We sat that warm afternoon in the cabin of our train, waiting patiently for our ever-nearing destination.
Chinese trains are unlike anything else; a quirky hodgepodge of locals and itinerants, young and old, groomed and smelly. It’s a chaotic and hectic mess at times, especially in the seat sections. Weary Chinese are sprawled on the floor, fighting for every inch of sleeping space. The attendants are swooping by every five minutes selling everything from the latest gadget to the strangest snack, evading the lying bodies and the stretched-out feet. Then there’s the groups who don’t seem to tire, playing cards and speaking at maximum volume the entire night. Every now and then there is that lone foreigner, like myself that day, who appears so out of place. I feel as though I am the main attraction in a zoo, a fact Mary, a Chinese, puts up with daily in the Middle Kingdom.

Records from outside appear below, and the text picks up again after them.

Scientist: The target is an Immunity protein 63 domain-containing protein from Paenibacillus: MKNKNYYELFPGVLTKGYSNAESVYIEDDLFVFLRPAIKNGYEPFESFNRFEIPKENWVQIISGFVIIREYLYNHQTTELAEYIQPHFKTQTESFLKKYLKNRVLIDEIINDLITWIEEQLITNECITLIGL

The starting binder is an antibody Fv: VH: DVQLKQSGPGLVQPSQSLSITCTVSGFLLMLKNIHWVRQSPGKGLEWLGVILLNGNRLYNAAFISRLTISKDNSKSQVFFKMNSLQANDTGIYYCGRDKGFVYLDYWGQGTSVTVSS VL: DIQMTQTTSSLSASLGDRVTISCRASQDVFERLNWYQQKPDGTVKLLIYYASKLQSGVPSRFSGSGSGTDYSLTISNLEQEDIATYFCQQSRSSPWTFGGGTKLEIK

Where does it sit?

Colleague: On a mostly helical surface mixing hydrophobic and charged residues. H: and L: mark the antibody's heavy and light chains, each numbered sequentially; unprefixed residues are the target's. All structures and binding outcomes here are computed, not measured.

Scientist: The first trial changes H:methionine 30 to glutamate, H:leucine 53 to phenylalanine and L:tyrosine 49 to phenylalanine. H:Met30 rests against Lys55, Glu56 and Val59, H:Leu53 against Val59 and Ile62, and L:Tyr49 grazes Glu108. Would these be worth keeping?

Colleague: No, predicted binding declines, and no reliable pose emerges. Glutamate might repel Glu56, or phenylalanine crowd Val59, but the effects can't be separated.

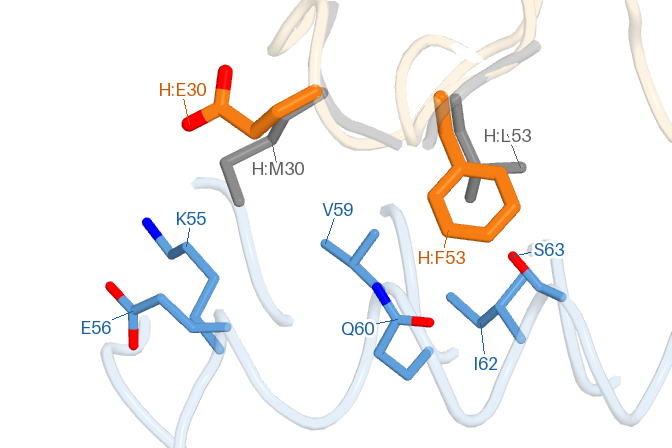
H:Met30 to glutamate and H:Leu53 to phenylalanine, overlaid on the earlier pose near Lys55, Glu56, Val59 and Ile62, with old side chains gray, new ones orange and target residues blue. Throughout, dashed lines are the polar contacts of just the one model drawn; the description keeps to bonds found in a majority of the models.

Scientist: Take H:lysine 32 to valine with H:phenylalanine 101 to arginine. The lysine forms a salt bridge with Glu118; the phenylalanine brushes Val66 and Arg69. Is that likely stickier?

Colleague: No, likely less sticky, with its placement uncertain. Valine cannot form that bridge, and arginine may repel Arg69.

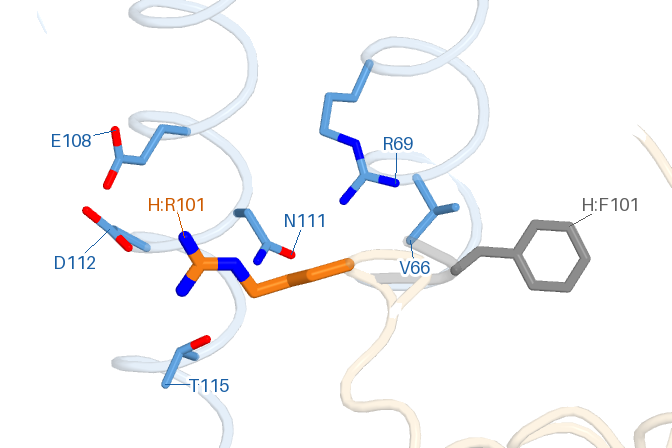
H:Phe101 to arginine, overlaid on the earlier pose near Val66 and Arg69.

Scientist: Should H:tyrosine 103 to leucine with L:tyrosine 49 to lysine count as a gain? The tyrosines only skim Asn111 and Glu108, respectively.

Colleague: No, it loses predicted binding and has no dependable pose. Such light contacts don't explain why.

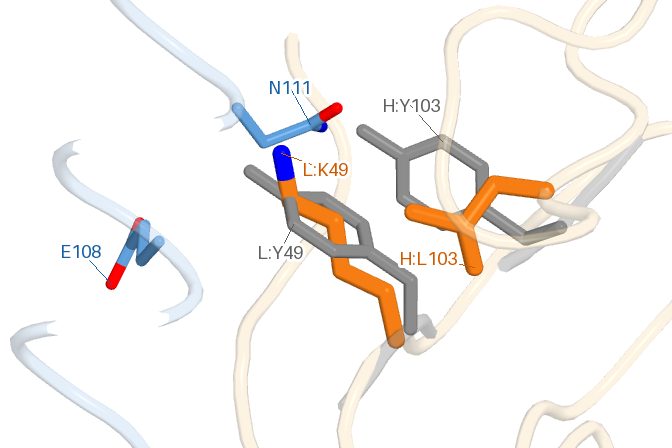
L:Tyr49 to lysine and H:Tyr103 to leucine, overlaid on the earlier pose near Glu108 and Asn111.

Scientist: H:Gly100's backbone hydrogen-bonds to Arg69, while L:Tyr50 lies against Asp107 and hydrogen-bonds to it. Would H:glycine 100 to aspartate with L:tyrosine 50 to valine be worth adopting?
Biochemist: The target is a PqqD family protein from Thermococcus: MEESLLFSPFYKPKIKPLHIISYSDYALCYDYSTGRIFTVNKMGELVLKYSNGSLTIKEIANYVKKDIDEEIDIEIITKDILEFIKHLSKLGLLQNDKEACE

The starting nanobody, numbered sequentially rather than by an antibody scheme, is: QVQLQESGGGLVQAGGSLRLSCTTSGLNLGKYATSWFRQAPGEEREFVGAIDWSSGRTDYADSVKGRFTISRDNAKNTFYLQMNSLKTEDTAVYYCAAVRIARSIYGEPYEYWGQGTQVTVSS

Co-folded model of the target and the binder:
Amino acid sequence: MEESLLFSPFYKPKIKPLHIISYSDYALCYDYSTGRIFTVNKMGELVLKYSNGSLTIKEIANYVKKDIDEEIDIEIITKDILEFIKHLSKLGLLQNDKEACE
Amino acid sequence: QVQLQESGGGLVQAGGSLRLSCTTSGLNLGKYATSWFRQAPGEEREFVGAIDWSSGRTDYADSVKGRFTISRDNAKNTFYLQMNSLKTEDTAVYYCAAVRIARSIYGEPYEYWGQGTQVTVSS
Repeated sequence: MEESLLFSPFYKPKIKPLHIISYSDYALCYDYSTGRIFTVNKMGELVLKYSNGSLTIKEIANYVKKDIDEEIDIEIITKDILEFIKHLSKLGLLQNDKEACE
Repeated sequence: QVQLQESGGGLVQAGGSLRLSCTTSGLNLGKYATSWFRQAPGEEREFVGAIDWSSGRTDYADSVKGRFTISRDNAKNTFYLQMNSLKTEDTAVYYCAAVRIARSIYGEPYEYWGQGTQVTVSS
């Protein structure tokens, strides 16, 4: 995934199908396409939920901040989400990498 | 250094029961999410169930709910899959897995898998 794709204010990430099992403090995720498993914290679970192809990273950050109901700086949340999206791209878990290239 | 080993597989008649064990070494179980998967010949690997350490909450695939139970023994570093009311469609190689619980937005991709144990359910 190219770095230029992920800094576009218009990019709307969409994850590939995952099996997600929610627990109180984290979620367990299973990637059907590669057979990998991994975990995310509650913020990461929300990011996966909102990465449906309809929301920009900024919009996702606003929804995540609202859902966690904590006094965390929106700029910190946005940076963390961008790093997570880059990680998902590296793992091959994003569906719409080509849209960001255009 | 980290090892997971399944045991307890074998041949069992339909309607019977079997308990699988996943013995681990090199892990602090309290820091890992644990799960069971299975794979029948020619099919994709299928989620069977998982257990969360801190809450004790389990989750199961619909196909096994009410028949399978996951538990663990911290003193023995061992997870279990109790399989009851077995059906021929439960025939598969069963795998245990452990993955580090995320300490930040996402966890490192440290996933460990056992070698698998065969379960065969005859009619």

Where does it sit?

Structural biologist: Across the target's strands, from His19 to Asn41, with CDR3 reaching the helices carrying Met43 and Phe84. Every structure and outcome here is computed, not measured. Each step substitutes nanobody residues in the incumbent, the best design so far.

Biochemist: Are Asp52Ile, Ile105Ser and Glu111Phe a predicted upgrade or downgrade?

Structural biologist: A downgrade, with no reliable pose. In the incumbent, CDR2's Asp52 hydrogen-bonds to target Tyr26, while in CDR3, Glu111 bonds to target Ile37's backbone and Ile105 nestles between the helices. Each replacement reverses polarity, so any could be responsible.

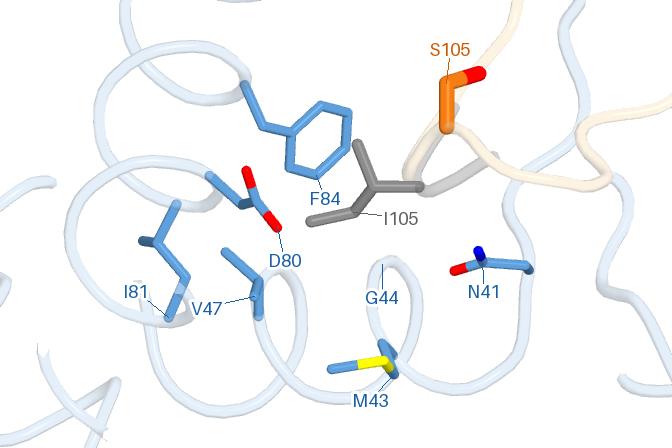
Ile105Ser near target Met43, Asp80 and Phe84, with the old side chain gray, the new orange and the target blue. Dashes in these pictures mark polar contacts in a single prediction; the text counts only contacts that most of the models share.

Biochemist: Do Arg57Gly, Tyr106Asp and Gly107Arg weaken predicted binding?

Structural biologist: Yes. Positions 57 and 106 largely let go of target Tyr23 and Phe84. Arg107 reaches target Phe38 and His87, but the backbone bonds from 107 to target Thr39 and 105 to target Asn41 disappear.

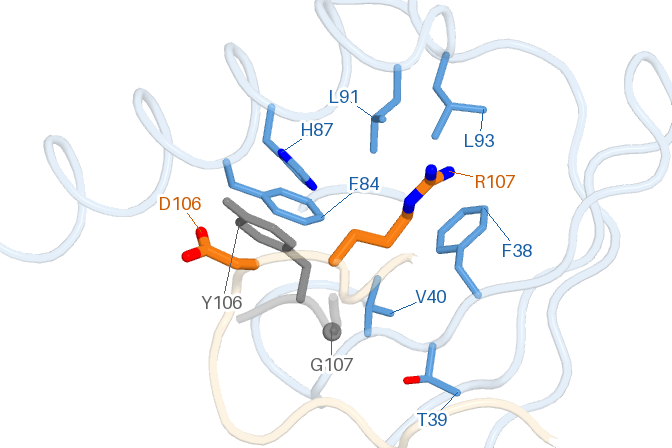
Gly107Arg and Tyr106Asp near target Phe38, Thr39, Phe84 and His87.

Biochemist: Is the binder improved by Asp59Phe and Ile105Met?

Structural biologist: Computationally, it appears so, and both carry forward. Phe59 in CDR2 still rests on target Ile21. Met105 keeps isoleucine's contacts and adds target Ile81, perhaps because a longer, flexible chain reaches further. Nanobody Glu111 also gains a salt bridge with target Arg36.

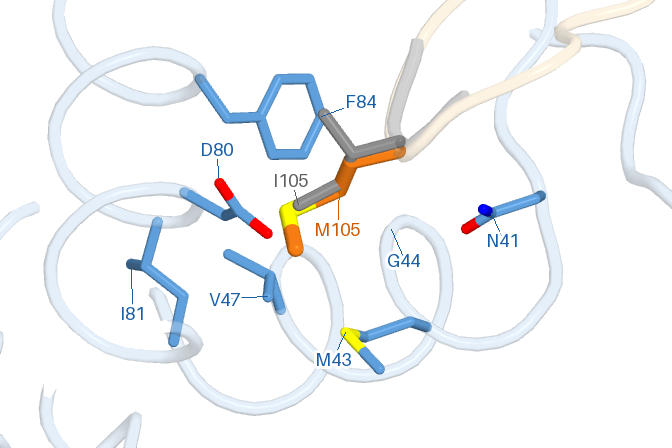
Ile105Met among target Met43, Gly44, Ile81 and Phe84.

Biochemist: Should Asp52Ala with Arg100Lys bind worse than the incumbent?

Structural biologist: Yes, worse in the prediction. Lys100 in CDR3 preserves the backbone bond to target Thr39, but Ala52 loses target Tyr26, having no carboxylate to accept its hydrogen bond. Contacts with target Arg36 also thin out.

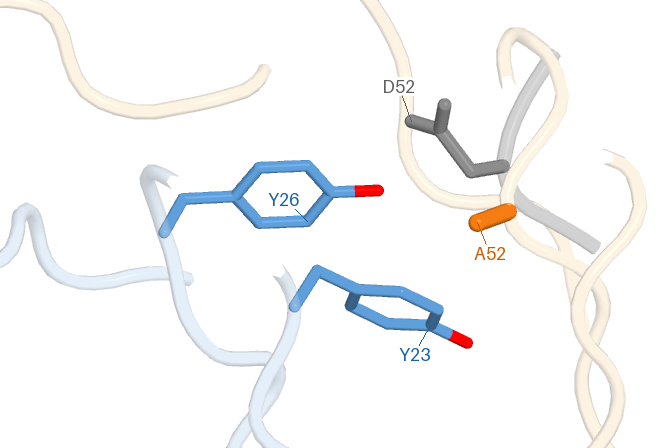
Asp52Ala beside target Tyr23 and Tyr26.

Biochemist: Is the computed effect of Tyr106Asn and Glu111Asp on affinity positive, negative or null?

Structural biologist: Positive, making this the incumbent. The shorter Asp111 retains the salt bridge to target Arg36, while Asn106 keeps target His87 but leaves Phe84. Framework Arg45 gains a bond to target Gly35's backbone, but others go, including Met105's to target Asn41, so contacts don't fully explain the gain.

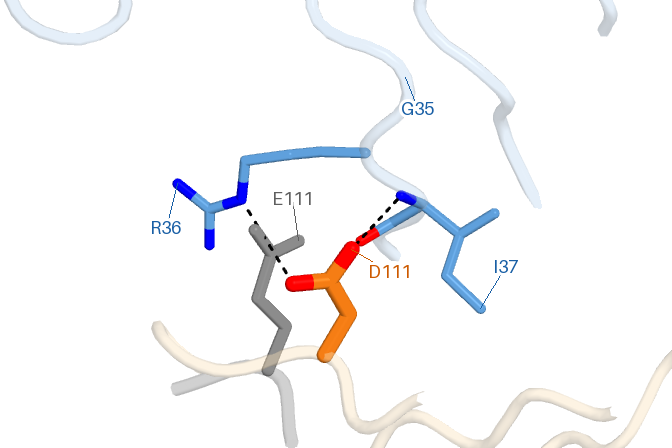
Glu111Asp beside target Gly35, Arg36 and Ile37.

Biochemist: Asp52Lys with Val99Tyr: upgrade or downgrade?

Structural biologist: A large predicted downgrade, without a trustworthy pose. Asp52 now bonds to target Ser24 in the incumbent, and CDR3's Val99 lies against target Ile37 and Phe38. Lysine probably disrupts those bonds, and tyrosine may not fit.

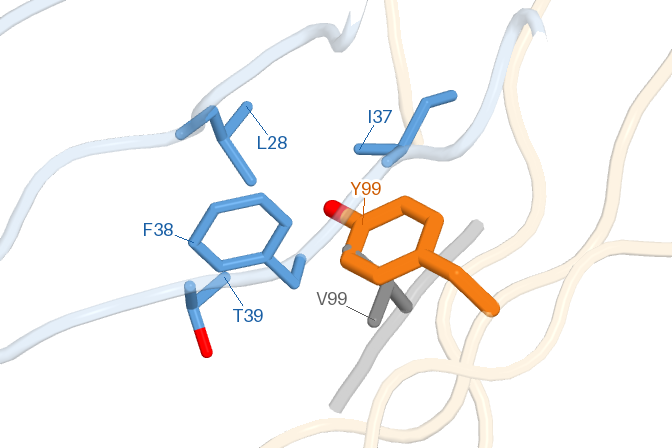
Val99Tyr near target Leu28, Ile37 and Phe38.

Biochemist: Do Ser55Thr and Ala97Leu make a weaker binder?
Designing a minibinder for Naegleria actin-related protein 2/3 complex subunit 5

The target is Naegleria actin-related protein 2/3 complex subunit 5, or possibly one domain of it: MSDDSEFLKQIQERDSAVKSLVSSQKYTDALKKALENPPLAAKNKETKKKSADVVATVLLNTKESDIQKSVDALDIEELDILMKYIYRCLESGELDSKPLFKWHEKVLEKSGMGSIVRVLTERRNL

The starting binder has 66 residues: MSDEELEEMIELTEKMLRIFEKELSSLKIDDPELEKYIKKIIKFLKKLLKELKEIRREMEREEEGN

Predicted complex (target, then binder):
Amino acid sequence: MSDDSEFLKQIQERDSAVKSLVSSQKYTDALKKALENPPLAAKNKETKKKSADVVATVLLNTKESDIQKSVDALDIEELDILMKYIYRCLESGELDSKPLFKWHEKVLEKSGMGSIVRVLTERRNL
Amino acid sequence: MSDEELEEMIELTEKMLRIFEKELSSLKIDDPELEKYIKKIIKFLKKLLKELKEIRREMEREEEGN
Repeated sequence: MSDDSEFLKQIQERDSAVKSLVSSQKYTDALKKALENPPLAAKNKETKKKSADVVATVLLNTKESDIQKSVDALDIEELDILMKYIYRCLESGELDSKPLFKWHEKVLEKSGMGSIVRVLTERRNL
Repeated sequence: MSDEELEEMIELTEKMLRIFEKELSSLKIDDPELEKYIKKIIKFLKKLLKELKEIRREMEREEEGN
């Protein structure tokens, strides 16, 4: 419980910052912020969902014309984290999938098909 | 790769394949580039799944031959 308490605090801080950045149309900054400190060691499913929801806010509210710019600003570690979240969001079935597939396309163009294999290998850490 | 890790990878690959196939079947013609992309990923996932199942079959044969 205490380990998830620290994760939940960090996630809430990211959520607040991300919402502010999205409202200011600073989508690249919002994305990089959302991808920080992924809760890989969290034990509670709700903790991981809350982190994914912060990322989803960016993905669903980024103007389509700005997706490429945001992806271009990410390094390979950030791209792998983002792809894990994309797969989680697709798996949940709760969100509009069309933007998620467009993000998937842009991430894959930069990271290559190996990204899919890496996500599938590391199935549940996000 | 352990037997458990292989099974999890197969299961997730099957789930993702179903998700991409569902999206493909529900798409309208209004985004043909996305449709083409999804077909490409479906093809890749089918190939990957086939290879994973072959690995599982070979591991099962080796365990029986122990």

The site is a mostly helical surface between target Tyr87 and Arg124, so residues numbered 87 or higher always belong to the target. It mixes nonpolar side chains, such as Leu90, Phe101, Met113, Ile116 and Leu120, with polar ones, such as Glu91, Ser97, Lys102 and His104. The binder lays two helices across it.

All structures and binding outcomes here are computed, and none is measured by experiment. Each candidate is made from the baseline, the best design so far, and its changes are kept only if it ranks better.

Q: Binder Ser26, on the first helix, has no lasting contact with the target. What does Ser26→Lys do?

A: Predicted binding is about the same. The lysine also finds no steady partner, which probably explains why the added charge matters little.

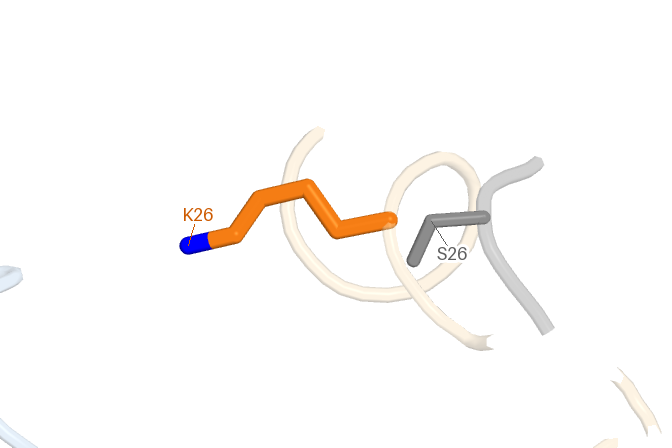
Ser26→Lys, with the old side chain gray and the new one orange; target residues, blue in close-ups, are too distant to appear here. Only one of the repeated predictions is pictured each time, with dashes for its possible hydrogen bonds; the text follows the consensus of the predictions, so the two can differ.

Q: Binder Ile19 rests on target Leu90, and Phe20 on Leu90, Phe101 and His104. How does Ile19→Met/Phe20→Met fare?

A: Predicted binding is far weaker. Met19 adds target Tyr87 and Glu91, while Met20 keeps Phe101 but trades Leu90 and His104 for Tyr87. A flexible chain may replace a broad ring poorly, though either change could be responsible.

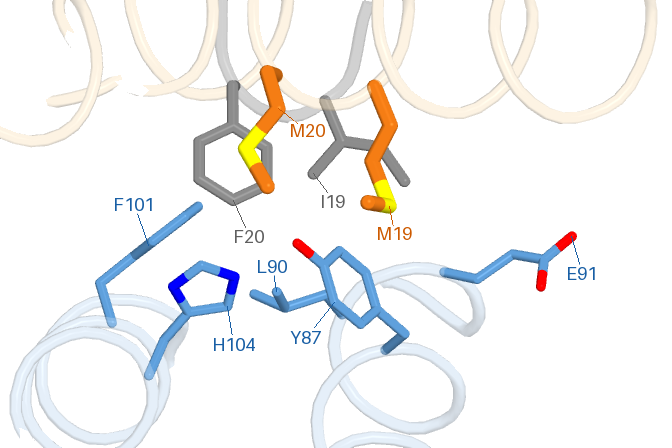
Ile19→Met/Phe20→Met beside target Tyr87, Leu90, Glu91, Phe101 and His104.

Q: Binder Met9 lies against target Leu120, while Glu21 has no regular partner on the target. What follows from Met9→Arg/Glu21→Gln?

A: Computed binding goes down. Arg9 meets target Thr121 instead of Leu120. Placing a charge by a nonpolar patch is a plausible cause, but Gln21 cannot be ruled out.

Despite its hectic nature, these train rides are a journey in and of itself, offering opportunities to meet locals, share stories, and form memories that last far longer than those quick and comfortable flights. This route lasted all of 40 hours, starting in Sichuan Province, extending north to Gansu, then cruising through the historic Hexi Corridor, the start of the Silk Road, all the way to Xinjiang, the furthest and most remote province in China. Each of these regions in China boast countless scenes and eccentric personalities, enough to fill numerous books, but it’s the largest and furthest west region of Xinjiang we are most interested in.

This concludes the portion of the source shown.